I slid the money to him. Ernie and I stood.
For a moment I thought of saying I’m sorry. It would be embarrassing, but it would probably do them a lot of good. But I hadn’t killed their daughter. I wasn’t Dwayne Ortfield. And I wasn’t the US government that had brought him over here.
I tried to think of other times I’d heard apologies on behalf of the US government. I couldn’t think of any.
Maybe there was a regulation against it.
The mother started to cry. Softly this time.
A solemn man who’d been sitting by himself in a corner leaned forward and riffled through the briefcase, stacking the money on the floor and counting it. At first I thought he was some sort of bodyguard. He was tall and lean and strong, watchful of everything. But then I realized he must be the lawyer. Taking charge of the finances. I wondered what his cut would be. Probably half.
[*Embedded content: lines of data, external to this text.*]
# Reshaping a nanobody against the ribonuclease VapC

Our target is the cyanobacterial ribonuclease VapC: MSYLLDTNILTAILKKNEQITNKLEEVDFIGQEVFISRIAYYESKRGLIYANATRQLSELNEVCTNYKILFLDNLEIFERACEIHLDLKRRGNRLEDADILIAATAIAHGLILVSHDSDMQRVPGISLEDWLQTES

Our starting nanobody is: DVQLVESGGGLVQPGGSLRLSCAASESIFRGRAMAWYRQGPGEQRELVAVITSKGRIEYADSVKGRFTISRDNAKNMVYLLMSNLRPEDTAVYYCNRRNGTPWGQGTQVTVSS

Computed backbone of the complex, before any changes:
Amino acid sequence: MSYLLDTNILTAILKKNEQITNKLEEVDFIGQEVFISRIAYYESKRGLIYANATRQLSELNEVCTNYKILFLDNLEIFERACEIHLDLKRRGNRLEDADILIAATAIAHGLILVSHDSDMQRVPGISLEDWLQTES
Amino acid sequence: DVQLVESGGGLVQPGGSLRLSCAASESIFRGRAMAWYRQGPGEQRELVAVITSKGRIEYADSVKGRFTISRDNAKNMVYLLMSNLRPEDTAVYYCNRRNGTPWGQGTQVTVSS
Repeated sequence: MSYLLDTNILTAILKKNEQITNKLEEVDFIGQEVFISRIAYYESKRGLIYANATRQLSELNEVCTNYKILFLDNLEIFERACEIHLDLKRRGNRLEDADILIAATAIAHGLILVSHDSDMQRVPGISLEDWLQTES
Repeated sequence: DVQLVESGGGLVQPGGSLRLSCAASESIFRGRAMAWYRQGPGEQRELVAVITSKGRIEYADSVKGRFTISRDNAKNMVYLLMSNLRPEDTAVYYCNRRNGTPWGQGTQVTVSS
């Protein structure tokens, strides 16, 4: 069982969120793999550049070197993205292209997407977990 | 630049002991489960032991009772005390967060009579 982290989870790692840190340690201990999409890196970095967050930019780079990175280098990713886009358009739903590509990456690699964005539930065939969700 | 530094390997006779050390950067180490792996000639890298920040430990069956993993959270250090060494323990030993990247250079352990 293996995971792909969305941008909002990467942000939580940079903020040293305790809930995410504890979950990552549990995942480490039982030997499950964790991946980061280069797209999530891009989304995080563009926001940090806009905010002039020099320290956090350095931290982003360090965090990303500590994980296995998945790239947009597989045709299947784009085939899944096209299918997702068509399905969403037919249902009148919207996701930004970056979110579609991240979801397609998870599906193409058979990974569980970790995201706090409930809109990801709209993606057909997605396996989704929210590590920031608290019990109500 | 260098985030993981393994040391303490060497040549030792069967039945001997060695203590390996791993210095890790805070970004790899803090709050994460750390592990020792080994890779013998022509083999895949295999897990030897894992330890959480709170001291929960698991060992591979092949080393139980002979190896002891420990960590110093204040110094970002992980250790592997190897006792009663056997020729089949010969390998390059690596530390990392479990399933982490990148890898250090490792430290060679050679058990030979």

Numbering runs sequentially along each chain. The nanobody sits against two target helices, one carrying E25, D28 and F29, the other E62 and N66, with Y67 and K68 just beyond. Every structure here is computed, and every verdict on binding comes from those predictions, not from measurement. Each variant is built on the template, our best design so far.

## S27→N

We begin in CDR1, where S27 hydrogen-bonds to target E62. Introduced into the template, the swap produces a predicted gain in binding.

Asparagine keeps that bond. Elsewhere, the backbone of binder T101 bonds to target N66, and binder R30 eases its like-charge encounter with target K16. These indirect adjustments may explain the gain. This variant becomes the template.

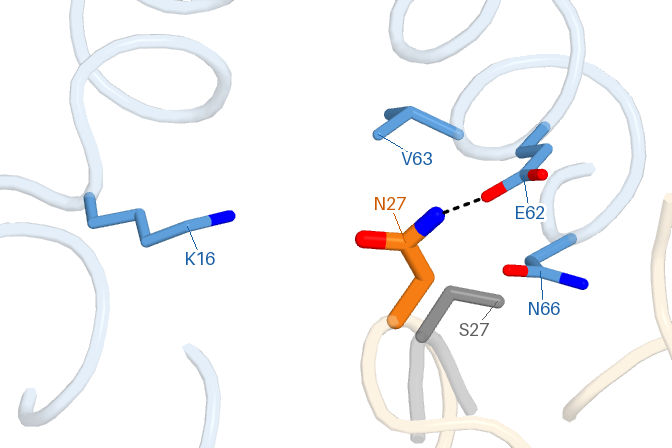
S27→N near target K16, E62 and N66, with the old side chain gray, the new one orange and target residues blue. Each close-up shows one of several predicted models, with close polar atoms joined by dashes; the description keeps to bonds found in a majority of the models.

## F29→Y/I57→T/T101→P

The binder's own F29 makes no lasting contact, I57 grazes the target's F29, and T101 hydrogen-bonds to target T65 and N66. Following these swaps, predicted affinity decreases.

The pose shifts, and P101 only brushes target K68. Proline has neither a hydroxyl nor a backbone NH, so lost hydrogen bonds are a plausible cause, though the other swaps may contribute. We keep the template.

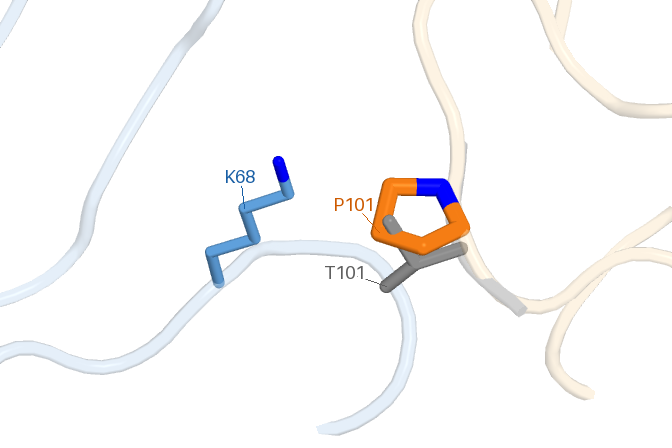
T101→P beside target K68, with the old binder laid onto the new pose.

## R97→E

We backed out of the room. To turn while leaving would’ve been a sign of disrespect. With things as tense as they were, even Ernie wouldn’t risk delivering such a slap in the face.
The courtyard was empty. The girls must’ve finished their ceremony and left so quickly that I hadn’t noticed. We shuffled across flat stone steps, but before we reached the gate, I heard footsteps behind me and someone grabbed me by the arm. I swiveled and stared into the stern face of the lawyer.
&nb
sp; “What of Ortfield?” His English was heavily accented but understandable.
“The court-martial is finished,” I said. “He will be sent back to the States.”
“That is all? No jail? No punishment?”
I shook my head.
“Nothing?”
“He won’t last long in the army,” I said. “He will never be promoted again.”
His narrow eyes hardened. “That will not be good enough for Mr. Choi.”
I shrugged. “There is nothing I can do.”
Ernie stepped forward, positioning himself to kick the lawyer in the groin. I waved him back with the flat of my palm.
The lawyer glanced at him, coldly evaluating his size and strength, and turned back to me. His grip on my arm was strong, and his confidence, facing men a head taller than him, was impressive.
“The parents demand justice,” he said.
“It is too late for that. The Korean police gave up jurisdiction.”
“When does Ortfield leave?”
“Soon.”
“Not soon enough,” he said. “He won’t board an airplane without …” He searched for a word. “Without atonement.” He waved his arm around the courtyard. “This may not seem like the home of a rich man, but Mr. Choi lived a hard life, and when he made money he saved it. There are many people who will do his bidding for the right price.”
There was no question about that. The going rate for a murder in Seoul was about two hundred thousand won—three hundred dollars US.
Ernie’d had enough. He pushed his way in front of me. “Are you threatening me?”
The lawyer let go of my arm and backed off half a step. “Not you.”
“Ortfield then?”
“Yes.” The lawyer nodded. “He will pay.”
I grabbed Ernie by the elbow. “Come on. Let’s go.”
He resisted, but I yanked him toward the wooden gate and pushed him outside. The lawyer didn’t follow.
I started to say something. To tell Ernie that they were just upset and the threats didn’t mean anything, but I gazed down the alleyway and my mouth slammed shut.